換装を解いて、出発時にミラ様に渡されていたブレスレットに目をやる。回収時に必要だから、と渡されたものだったがどうやらただのアクセサリーになってしまったようだ。
爺様との約束で私は命を粗末には扱わないと決めていた。しかし敵地に取り残され尋問や拷問をされるくらいなら自死を選ぶのが自分のためであり、そして国のためである。ごめんなさい爺様。きっと同じところにはいけない。そう覚悟を決めて私はナイフを首に当て──
「おいおい、迅の言った通りかよ」
「! 離せ…!」
先程まで私と戦っていた男がナイフを持っている私の右手ごと掴み上げた。振り解こうとしてもびくともしない。当然だ。私は換装を解いていて、この男は換装を解いていないのだから力で敵うはずがない。なら、この男の意思で手を離してもらうしかなかった。
「自殺すんのか?なんで」
「失敗したから。今死ななくてもいずれ主に殺される」
「は?なんだそれ。お前、自分を殺そうとするやつを主って呼んで従ってんのか?」
真っ直ぐで純粋な言葉。ああ、きっと。
「あなた、恵まれているのね」
あんな男、主なんて呼びたくもなかった。
だけど爺様が死んで、親戚に売られて。引き取られた家では息をするのにも主の許しが必要だった。逆らえば即処分。使えない奴隷に寝食は必要ない。ほんの少しの気の緩みで酷い折檻をされる。そんな地獄みたいな境遇で多くの奴隷が殺されるか自殺をした。私は地獄でただ爺様の言葉を胸になんとか生き延びていた。
まいにち、つかれて、
ほんとうはもう、おわりたかった。
「お前はこんなに体張って頑張ってんのに主は何してくれんの?」
「…?」
「少なくともウチは任務で失敗したからって死ねなんて絶対言わねーぜ。なあ、お前ボーダーに鞍替えしろよ」
「……は?」
男の言っている意味がすぐには理解出来なかった。混乱をしている私をよそに男は楽しそうに微笑む。ほんとうに、少年のように。

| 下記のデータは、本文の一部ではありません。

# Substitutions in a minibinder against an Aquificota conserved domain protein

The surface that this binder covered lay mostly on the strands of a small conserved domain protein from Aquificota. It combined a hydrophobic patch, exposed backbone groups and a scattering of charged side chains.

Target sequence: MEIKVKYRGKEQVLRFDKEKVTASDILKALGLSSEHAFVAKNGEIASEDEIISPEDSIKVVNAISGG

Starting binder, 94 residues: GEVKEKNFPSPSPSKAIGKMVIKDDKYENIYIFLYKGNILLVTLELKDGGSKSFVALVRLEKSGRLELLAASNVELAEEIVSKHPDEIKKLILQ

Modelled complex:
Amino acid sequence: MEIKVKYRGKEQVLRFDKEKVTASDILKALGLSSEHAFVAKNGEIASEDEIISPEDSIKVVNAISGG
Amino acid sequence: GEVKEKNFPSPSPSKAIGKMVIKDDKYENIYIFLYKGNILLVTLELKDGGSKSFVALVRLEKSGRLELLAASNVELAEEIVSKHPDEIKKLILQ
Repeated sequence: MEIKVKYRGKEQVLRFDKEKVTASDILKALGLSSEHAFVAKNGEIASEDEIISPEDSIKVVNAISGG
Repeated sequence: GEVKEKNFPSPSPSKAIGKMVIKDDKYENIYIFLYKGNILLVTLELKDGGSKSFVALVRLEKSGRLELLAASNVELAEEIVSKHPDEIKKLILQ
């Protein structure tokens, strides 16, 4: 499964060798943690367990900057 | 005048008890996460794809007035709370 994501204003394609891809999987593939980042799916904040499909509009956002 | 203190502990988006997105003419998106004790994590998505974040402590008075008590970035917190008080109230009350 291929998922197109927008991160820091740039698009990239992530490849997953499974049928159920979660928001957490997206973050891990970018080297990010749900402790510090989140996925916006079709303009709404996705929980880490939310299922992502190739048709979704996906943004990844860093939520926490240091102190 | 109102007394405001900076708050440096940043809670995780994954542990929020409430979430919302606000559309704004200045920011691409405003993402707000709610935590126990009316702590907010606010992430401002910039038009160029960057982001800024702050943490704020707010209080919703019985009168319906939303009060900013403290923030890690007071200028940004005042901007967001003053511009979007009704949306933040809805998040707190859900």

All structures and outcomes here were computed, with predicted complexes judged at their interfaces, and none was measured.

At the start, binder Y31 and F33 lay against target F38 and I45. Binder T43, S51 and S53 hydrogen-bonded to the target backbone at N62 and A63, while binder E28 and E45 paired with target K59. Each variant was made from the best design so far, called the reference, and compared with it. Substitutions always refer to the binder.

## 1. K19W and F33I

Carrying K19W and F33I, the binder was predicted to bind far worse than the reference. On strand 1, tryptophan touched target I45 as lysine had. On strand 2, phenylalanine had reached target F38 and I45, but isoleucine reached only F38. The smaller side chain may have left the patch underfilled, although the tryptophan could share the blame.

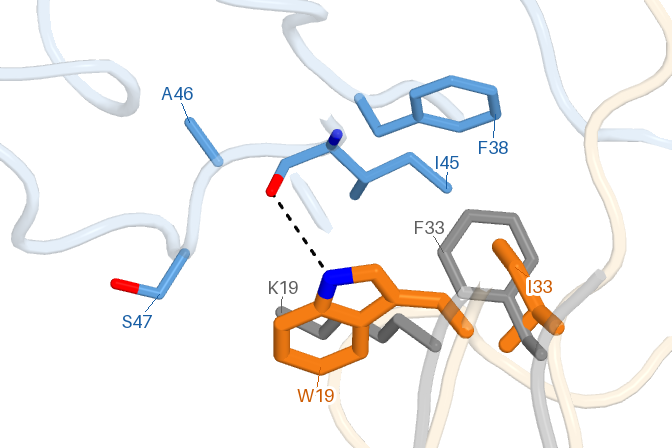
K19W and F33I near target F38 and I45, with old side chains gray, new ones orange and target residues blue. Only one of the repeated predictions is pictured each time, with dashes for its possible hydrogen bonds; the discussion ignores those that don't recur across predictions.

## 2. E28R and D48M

「勿体ねえよ。そんだけの腕があるのに死んじまうのは。もっと俺と遊ぼーぜ。あ、俺は太刀川慶。お前、名前は?」
なまえ、なんて。いつ振りに聞かれただろう。
爺様が死んでから私の名前を呼んでくれた人はいなかった。奴隷として引き取られてからは尋ねられることもなくなったわたしの、なまえ。
「……リン」
「リンか。可愛い名前じゃん」
久し振りに呼ばれた自分の名前はどこか借り物のようで、だけど紛れもなく私を示す単語で。
ケイと名乗った男は何が楽しいのかそれからも何度も私の名前を口遊むのだった。